I'm nurturing a multi install system. I'm not happy with it yet, but learning a lot. If you're looking for a systemd free alternative which is Debian, Antix is pretty solid and reminds me a bit of VSIDO, only without the SID.I have it just in case. The SID version is a systemd-viant. Other Debians, Devuan and Dyne, are trying to rock it sans systemd. As I said, I have been conditioned away from Debian at this point. The systems I'm trying to set up are Alpine and Gentoo. Gentoo is taking me a while but it is very interesting to learn. One thing I'm learning is patience Alpine was not quite a snap to install (mainly because their instructions tell you to use fdisk, which I did, on my gpt system (sending me back to GRUB/MBR/part school) but once running, I found its package managment, apk, a ports system, very easy to learn/use; it feels like a cross between apt and git, but simpler and smarter. Alpine has a goodly number of setup scripts, quite handy. It's not perfect: chsh doesn't seem to be available to me, and I cannot seem to change the shell from ash to zsh, the repos aren't as large (no cwm, no ranger, no bsd-games, no cli candy like cmatrix, screenfetch, figlet, etc) but it's a different distro to learn and hella hella fast. Thankfully it has other software I use though, Openbox, Fluxbox, Awesome. And it feels like VSIDO in the sense of being minimal.

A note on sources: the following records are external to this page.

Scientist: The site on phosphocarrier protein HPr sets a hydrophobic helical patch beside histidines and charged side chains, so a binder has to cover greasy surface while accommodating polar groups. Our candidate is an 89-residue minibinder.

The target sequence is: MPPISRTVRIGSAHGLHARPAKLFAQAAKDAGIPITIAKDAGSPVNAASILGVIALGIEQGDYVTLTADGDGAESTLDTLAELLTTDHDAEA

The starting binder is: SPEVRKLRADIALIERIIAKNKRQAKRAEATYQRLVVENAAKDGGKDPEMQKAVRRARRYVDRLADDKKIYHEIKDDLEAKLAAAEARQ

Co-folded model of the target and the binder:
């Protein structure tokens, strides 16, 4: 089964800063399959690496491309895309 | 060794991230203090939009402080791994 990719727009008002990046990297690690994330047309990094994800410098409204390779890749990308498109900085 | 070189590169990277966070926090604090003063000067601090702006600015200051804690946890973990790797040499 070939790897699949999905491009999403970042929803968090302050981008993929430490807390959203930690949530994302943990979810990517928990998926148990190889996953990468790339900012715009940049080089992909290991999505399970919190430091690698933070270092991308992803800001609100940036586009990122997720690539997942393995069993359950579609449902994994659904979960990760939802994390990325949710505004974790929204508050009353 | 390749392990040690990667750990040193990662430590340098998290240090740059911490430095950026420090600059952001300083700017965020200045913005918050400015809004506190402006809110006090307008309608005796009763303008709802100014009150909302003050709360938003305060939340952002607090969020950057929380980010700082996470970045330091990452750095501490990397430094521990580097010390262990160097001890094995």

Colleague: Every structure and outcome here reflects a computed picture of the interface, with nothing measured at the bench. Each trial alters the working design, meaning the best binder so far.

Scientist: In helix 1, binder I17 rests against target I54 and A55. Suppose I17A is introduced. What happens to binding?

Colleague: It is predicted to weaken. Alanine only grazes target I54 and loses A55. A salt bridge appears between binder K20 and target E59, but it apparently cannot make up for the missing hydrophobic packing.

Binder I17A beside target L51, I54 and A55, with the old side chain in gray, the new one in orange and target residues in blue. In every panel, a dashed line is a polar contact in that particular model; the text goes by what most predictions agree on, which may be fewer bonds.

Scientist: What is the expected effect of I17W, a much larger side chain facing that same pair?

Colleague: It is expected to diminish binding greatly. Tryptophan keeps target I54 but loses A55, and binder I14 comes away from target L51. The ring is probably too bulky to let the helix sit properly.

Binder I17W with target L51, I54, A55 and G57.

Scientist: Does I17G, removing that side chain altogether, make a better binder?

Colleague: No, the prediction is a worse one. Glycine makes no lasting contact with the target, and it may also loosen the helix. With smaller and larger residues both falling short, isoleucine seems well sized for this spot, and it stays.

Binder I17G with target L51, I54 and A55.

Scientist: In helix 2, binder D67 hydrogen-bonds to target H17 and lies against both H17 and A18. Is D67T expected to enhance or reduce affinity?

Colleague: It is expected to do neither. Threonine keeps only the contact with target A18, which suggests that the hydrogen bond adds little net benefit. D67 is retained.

I don't know how long I'll stick with those distros. I came to linux because of 'live free or die'. systemd is not living free. systemd=die. It could well be the deathknell to the spirit of linux.
Snap: I'm with ya.
[/tirade]
I know others have had better experiences with systemd, but mine has been very rough, and the amount of info I have learnt seems to be better used elsewhere. If you can all live with systemd, go for it. I can't.